Often, people turn to high-caffeine beverages and energy drinks to give them the boost they need to get through the day. However, many of these drinks are loaded with refined sugars and high amounts of caffeine, which can cause a burst of energy, then a rapid crash.
Learn lifestyle strategies that help eliminate this roller coaster effect while boosting energy throughout the day.
- Get a Good Night’s Sleep
- Get Moving
- Eat a Healthy Breakfast
- Stay Hydrated
- Reduce Stress
- Choose Whole Grains, Limit Sugar
- Turn Coffee into a Protein Drink
- Choose Healthy Snacks
- Increase Magnesium Intake
- Achieve pH Balance
Get a Good Night’s Sleep
Getting between seven and nine hours of sleep per night is optimal. However, the actual time a person falls asleep is also important. Sleeping from 2 a.m. to 10 a.m. may not be as restorative as sleeping from 10 p.m. to 6 a.m. This is because many restorative processes, including hormone secretion, body temperature and digestion, are linked to natural light exposure. Aim to go to bed and get up at the same time every day, even on the weekends.
A brief bout of exercise (as little as 10 minutes) can improve energy levels and a person’s mood. Physical activity, even walking, is a great energy booster. Walking can be done anywhere and only requires a good pair of shoes. To achieve health benefits, it is recommended that adults engage in about 2.5 hours of moderate-intensity physical activity, such as brisk walking, each week.
Eat a Healthy Breakfast
People who skip breakfast are essentially running on empty. Research has shown that breakfast eaters have more energy throughout the day, in addition to more success with weight loss and maintenance. Keep breakfast healthy by incorporating sources of lean protein, healthy fats and whole grains, such as whole-wheat toast with peanut butter and a banana.
Even slight dehydration can leave a person feeling tired and lethargic. Keep a tall glass of water or a water bottle with you throughout the day. Note that hunger is sometimes mistaken for thirst, but fatigue can also be a mask for thirst. Cut down on alcohol intake because it dehydrates and can also interfere with deep sleep.
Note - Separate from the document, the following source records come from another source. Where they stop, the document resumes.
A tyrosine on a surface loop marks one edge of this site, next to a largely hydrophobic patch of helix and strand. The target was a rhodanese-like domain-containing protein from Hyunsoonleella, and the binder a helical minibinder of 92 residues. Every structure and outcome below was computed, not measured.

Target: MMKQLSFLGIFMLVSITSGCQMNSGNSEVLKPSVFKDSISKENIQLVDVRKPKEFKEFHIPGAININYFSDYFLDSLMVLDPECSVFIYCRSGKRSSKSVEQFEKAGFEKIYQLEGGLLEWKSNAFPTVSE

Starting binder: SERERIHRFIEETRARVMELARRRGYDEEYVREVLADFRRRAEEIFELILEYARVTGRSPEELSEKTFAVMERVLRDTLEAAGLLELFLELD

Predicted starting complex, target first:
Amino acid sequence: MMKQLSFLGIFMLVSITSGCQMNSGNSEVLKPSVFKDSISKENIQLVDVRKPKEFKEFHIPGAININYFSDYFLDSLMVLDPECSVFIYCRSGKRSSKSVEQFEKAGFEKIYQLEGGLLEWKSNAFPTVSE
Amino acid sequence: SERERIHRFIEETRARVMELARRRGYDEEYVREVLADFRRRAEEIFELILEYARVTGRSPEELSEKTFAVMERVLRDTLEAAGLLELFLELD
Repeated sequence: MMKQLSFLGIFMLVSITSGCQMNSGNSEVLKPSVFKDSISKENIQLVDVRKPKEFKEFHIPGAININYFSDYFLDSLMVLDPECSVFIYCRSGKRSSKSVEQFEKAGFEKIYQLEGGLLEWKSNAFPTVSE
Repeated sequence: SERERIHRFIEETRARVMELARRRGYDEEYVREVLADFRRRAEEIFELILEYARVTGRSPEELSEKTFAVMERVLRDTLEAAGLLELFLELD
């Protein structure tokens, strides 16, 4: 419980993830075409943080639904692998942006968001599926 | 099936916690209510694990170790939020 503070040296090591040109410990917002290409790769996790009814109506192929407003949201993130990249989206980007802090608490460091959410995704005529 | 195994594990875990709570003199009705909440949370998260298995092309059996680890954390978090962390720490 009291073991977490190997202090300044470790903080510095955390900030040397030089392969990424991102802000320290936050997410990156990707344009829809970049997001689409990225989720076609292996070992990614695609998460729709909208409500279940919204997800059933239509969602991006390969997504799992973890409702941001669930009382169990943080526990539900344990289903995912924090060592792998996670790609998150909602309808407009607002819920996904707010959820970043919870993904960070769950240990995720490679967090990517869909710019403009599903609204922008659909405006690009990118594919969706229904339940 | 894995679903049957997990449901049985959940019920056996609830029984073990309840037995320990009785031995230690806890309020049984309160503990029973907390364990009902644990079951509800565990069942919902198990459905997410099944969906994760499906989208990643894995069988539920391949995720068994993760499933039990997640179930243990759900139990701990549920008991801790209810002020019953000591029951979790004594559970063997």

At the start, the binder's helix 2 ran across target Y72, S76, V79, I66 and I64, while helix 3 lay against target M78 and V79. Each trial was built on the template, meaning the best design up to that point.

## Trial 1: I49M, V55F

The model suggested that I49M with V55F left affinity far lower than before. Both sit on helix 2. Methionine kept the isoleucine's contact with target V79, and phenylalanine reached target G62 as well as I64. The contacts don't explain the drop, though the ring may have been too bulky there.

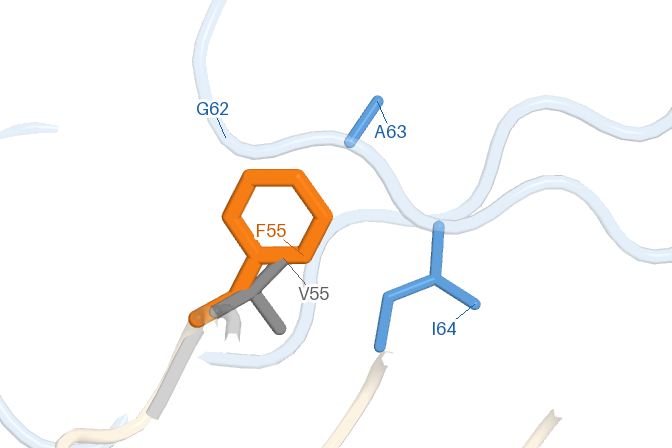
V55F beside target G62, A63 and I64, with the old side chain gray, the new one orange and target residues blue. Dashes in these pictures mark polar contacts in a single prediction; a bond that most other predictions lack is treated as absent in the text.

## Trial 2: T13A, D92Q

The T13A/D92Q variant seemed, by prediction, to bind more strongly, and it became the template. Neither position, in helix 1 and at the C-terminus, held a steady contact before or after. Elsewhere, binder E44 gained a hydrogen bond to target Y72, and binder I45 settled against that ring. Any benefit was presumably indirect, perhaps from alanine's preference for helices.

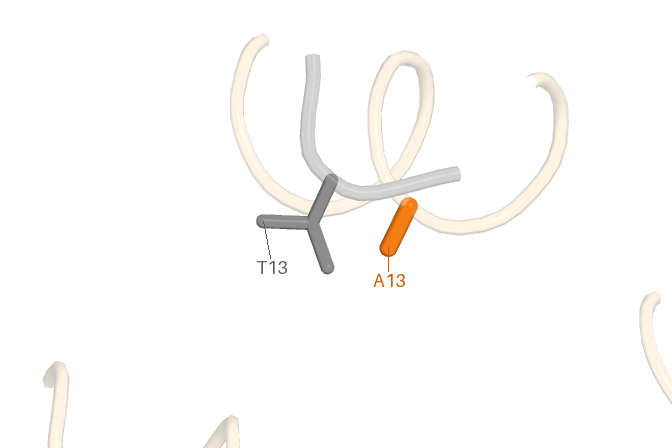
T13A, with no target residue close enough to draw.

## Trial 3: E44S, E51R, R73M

Stress has a major impact on energy levels. Stress can leave a person feeling both mentally and physically exhausted. Even low but chronic levels of stress will negatively affect a person over time. Try to take 20 minutes for yourself every day just to relax. Turn the TV and computer off, sip some tea, and read a book or listen to music.
Choose Whole Grains, Limit Sugar
Eating whole grains provides a slow and steady release of fuel (carbohydrates) into the bloodstream, keeping energy levels consistent and balanced throughout the day. Refined-flour products, sweets and other high-sugar foods cause a spike in blood sugar, which allows for a temporary energy boost that is then followed by a rapid decrease in blood sugar. This roller coaster of high and low blood sugar leaves a person depleted.
Turn Coffee into a Protein Drink
Put skim or reduced-fat milk in coffee instead of creamer. The protein in milk helps sustain energy levels, as well as provides some bone-building calcium. Create a healthy breakfast by pairing it with a healthy fat, such as an ounce of almonds.
Choose Healthy Snacks
It is important to snack throughout the day. However, make smart snack choices. Have a couple of snacks that combine protein, fiber and a little fat, such as an apple and string cheese or yogurt and nuts. This helps to sustain energy levels throughout the day. The carbohydrates provide an energy boost, protein keeps energy up and the fat makes energy last.
Increase Magnesium Intake
Eating a varied and healthy diet is important to ensure nutrition needs are met; however, if energy levels are not where they should be, it could indicate a magnesium deficiency. Magnesium is an important mineral needed for more than 300 biochemical reactions in the body. It can specifically affect energy levels because magnesium is necessary to break down glucose for use by the body as energy. Recommended daily amounts–400–420 mg for men and 310–320 mg for women–can be obtained by eating a variety of foods such as whole grains, beans, milk, fish and nuts.
Achieve pH Balance
After being digested, absorbed and metabolized, foods release either an acid or an alkaline base (bicarbonate) into the blood. Grains, fish, meat, poultry, shellfish, cheese, milk and salt all produce acid. Fruits and vegetables produce alkaline. A diet high in acid-producing foods causes an imbalance between acid and alkaline, which could lead to loss of essential minerals such as potassium, magnesium, calcium and sodium as the body tries to restore equilibrium. This imbalance is thought to affect immune systems and decrease energy levels. To ensure a balance, be sure to eat a diet that includes lots of alkaline foods, such as leafy green vegetables, beets, celery, figs, dates and cantaloupes.